[Collected data]
──────────

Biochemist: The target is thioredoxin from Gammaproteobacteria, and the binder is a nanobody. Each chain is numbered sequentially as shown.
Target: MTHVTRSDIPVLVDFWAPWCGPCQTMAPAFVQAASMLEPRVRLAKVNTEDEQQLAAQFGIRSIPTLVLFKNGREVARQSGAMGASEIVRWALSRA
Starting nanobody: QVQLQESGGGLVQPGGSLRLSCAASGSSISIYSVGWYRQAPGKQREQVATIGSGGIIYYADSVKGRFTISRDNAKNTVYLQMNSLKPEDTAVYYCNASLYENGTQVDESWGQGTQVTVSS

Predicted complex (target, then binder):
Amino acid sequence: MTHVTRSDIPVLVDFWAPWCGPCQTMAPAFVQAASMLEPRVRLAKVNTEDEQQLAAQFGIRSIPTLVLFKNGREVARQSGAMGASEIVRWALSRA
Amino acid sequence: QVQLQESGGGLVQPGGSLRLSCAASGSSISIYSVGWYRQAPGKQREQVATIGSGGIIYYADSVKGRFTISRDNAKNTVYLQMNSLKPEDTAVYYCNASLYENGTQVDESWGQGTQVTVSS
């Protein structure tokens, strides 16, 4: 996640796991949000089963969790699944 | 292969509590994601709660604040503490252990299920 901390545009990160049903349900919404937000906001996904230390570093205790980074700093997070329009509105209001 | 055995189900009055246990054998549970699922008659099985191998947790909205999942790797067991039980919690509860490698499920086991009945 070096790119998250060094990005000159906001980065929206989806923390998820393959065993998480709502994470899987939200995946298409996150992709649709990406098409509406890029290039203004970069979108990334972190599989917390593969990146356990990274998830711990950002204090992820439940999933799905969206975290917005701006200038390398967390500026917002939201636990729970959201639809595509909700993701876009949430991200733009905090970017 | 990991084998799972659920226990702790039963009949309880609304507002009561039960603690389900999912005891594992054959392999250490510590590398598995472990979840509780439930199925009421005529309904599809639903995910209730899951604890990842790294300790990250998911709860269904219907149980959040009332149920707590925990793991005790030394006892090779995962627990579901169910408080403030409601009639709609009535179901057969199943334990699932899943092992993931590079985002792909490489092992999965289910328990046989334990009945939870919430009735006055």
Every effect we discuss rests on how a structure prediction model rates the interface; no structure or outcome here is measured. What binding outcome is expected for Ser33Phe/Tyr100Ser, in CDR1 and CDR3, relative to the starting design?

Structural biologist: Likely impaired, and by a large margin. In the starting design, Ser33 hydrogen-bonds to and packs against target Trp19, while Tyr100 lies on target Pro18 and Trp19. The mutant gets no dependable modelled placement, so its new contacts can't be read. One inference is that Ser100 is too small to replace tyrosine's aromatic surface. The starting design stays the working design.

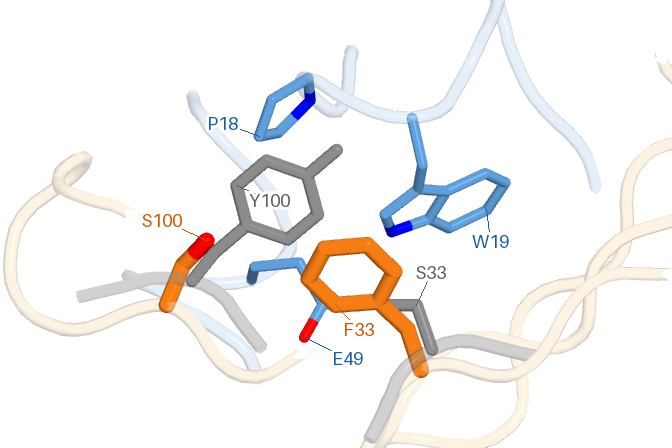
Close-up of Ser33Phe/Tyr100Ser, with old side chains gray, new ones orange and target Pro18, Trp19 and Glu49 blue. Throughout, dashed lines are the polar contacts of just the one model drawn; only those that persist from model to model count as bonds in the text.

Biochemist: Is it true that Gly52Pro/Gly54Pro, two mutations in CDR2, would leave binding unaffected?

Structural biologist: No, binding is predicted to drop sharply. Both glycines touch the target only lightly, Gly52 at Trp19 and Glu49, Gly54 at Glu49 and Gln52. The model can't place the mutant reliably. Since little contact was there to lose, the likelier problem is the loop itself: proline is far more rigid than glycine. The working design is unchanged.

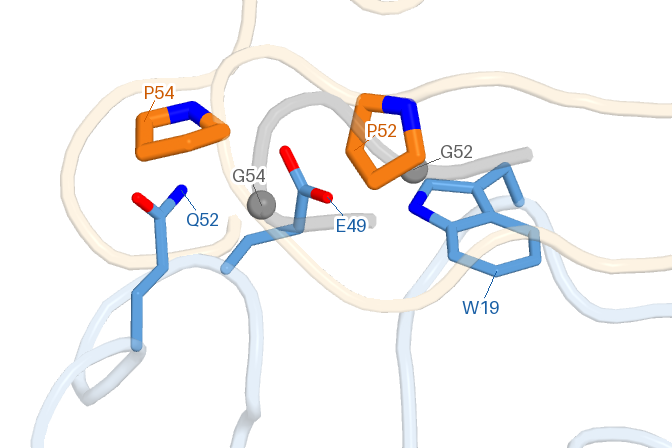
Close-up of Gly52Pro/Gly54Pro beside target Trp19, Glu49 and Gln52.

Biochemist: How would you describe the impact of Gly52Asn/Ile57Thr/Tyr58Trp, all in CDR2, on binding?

──────────

## Requirement
Set down all the entries exactly as they appear, but skip any pictures.

## Answer below
Biochemist: The target is thioredoxin from Gammaproteobacteria, and the binder is a nanobody. Each chain is numbered sequentially as shown.
Target: MTHVTRSDIPVLVDFWAPWCGPCQTMAPAFVQAASMLEPRVRLAKVNTEDEQQLAAQFGIRSIPTLVLFKNGREVARQSGAMGASEIVRWALSRA
Starting nanobody: QVQLQESGGGLVQPGGSLRLSCAASGSSISIYSVGWYRQAPGKQREQVATIGSGGIIYYADSVKGRFTISRDNAKNTVYLQMNSLKPEDTAVYYCNASLYENGTQVDESWGQGTQVTVSS

Predicted complex (target, then binder):
Amino acid sequence: MTHVTRSDIPVLVDFWAPWCGPCQTMAPAFVQAASMLEPRVRLAKVNTEDEQQLAAQFGIRSIPTLVLFKNGREVARQSGAMGASEIVRWALSRA
Amino acid sequence: QVQLQESGGGLVQPGGSLRLSCAASGSSISIYSVGWYRQAPGKQREQVATIGSGGIIYYADSVKGRFTISRDNAKNTVYLQMNSLKPEDTAVYYCNASLYENGTQVDESWGQGTQVTVSS
């Protein structure tokens, strides 16, 4: 996640796991949000089963969790699944 | 292969509590994601709660604040503490252990299920 901390545009990160049903349900919404937000906001996904230390570093205790980074700093997070329009509105209001 | 055995189900009055246990054998549970699922008659099985191998947790909205999942790797067991039980919690509860490698499920086991009945 070096790119998250060094990005000159906001980065929206989806923390998820393959065993998480709502994470899987939200995946298409996150992709649709990406098409509406890029290039203004970069979108990334972190599989917390593969990146356990990274998830711990950002204090992820439940999933799905969206975290917005701006200038390398967390500026917002939201636990729970959201639809595509909700993701876009949430991200733009905090970017 | 990991084998799972659920226990702790039963009949309880609304507002009561039960603690389900999912005891594992054959392999250490510590590398598995472990979840509780439930199925009421005529309904599809639903995910209730899951604890990842790294300790990250998911709860269904219907149980959040009332149920707590925990793991005790030394006892090779995962627990579901169910408080403030409601009639709609009535179901057969199943334990699932899943092992993931590079985002792909490489092992999965289910328990046989334990009945939870919430009735006055």
Every effect we discuss rests on how a structure prediction model rates the interface; no structure or outcome here is measured. What binding outcome is expected for Ser33Phe/Tyr100Ser, in CDR1 and CDR3, relative to the starting design?

Structural biologist: Likely impaired, and by a large margin. In the starting design, Ser33 hydrogen-bonds to and packs against target Trp19, while Tyr100 lies on target Pro18 and Trp19. The mutant gets no dependable modelled placement, so its new contacts can't be read. One inference is that Ser100 is too small to replace tyrosine's aromatic surface. The starting design stays the working design.

Close-up of Ser33Phe/Tyr100Ser, with old side chains gray, new ones orange and target Pro18, Trp19 and Glu49 blue. Throughout, dashed lines are the polar contacts of just the one model drawn; only those that persist from model to model count as bonds in the text.

Biochemist: Is it true that Gly52Pro/Gly54Pro, two mutations in CDR2, would leave binding unaffected?

Structural biologist: No, binding is predicted to drop sharply. Both glycines touch the target only lightly, Gly52 at Trp19 and Glu49, Gly54 at Glu49 and Gln52. The model can't place the mutant reliably. Since little contact was there to lose, the likelier problem is the loop itself: proline is far more rigid than glycine. The working design is unchanged.

Close-up of Gly52Pro/Gly54Pro beside target Trp19, Glu49 and Gln52.

Biochemist: How would you describe the impact of Gly52Asn/Ile57Thr/Tyr58Trp, all in CDR2, on binding?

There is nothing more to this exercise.